TSMC treibt mit Rekordausgaben von 56 Milliarden Dollar und neuen Allianzen die Chip-Entwicklung voran. Die Aktie profitiert vom anhaltenden KI-Boom.

Die Kernpunkte:
  • Rekordinvestition von 56 Milliarden Dollar
  • Neue Allianz mit Nvidia für KI-Chips
  • Forschung an 2D-Materialien mit ASML
  • Aktienkurs steigt um über ein Prozent

TSMC zementiert seine Vormachtstellung im globalen KI-Boom. Mit massiven Investitionen und neuen Allianzen will der Branchenprimus die Konkurrenz auf Distanz halten. Die Strategie ist klar: Wer die kleinsten Chips baut, beherrscht den Markt.

Allianz für die Chip-Zukunft

Der Konzern vertieft dafür die Zusammenarbeit mit Nvidia. Beide Unternehmen nutzen beschleunigtes Computing und künstliche Intelligenz für die Chipfertigung. Das Ziel ist eine höhere Effizienz bei der Lithografie und der Defekterkennung im Nanometerbereich.

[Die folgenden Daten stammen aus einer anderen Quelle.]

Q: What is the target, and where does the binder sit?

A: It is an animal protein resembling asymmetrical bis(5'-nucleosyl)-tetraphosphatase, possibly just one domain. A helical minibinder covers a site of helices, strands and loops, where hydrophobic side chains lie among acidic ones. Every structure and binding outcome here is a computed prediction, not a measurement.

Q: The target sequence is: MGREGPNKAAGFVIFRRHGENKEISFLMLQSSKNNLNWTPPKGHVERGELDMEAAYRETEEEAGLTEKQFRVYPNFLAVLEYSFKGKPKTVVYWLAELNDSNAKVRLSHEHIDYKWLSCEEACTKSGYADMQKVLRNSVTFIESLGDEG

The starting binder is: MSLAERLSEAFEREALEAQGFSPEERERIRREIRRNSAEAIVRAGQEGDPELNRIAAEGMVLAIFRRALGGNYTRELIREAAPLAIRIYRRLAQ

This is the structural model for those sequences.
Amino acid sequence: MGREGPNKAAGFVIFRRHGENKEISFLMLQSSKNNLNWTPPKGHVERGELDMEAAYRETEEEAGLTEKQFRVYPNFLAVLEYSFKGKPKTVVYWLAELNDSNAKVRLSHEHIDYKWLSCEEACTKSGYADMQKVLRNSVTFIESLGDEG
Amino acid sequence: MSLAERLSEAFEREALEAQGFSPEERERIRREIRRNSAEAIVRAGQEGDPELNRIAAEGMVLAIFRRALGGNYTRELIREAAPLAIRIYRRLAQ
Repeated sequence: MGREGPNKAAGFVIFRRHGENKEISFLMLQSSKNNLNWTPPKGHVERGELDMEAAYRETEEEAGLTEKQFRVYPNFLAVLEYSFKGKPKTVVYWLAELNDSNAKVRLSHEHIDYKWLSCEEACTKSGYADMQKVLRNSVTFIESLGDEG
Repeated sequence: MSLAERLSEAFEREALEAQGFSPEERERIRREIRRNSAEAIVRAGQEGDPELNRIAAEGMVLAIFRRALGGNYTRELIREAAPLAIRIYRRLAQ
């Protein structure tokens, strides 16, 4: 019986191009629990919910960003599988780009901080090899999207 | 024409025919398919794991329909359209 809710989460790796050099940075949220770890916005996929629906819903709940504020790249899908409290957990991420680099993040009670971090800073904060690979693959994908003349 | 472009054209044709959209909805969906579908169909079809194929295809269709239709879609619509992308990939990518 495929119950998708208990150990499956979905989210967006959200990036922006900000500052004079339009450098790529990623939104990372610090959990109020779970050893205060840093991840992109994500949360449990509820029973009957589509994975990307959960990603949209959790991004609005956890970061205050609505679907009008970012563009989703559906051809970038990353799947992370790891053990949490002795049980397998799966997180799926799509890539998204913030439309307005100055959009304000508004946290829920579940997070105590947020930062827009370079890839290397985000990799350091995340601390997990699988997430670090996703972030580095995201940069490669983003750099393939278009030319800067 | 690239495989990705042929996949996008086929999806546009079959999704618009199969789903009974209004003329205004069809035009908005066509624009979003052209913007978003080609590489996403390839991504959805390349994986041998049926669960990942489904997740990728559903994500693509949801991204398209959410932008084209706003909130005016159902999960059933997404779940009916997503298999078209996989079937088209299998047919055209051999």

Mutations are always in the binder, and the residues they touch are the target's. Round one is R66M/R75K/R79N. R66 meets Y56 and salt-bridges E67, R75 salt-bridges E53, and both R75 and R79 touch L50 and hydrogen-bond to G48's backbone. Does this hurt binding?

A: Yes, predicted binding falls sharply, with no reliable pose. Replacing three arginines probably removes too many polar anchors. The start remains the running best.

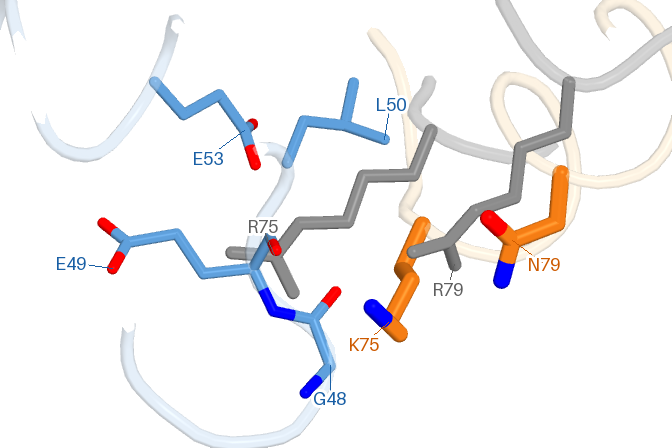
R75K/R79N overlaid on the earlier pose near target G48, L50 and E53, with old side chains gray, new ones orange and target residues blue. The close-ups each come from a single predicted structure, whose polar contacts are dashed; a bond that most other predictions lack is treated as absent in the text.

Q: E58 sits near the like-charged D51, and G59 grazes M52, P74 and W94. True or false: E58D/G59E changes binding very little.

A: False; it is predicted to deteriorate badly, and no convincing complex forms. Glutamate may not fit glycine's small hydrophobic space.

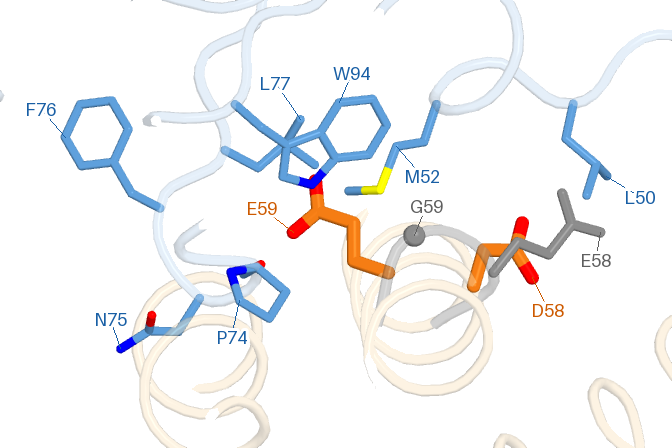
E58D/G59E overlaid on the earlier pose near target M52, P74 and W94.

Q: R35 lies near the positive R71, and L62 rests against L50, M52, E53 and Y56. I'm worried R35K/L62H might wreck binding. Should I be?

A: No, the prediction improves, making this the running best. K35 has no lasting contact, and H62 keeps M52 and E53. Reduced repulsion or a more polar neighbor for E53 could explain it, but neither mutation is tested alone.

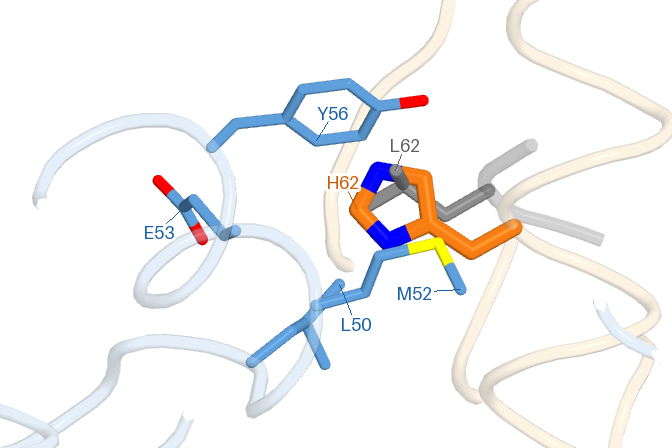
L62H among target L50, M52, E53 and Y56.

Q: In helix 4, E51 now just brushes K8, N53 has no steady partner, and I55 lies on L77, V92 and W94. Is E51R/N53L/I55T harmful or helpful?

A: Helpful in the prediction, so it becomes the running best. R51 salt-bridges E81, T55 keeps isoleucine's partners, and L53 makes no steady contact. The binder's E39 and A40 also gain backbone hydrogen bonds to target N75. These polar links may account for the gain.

Parallel dazu forscht TSMC mit ASML und Imec an neuen Materialien. Sie haben einen Weg gefunden, atomdünne 2D-Materialien in die Massenproduktion zu überführen. Das könnte die Leistung künftiger Transistoren massiv steigern.

Auch in den USA baut TSMC seine Präsenz aus. Ein Vertrag über zehn Jahre mit Amkor Technology sichert Kapazitäten in Arizona. Dort entsteht eine große Anlage für das Packaging von KI-Prozessoren.

Expansion und Wettbewerb

Einige Tech-Riesen prüfen derweil alternative Zulieferer. Sie wollen Abhängigkeiten reduzieren und Engpässe vermeiden. Bisher bleibt TSMC jedoch der wichtigste Partner für High-End-Chips.

Für das Geschäftsjahr 2026 plant das Management Rekordausgaben. Rund 56 Milliarden US-Dollar fließen in den Ausbau der Kapazitäten. Der Fokus liegt dabei auf der 2-Nanometer-Technologie.

Die Börse honoriert diesen Kurs. Die Aktie stieg heute um 1,19 Prozent auf 382,00 Euro. Innerhalb eines Jahres hat das Papier seinen Wert damit mehr als verdoppelt.

Die Skalierung der nächsten Generation namens A14 wird zum entscheidenden Faktor. Erste Kunden wie Marvell haben bereits Pläne für diese 1,4-Nanometer-Chips bestätigt. Damit setzt TSMC die Messlatte für die gesamte Halbleiterbranche erneut ein Stück höher.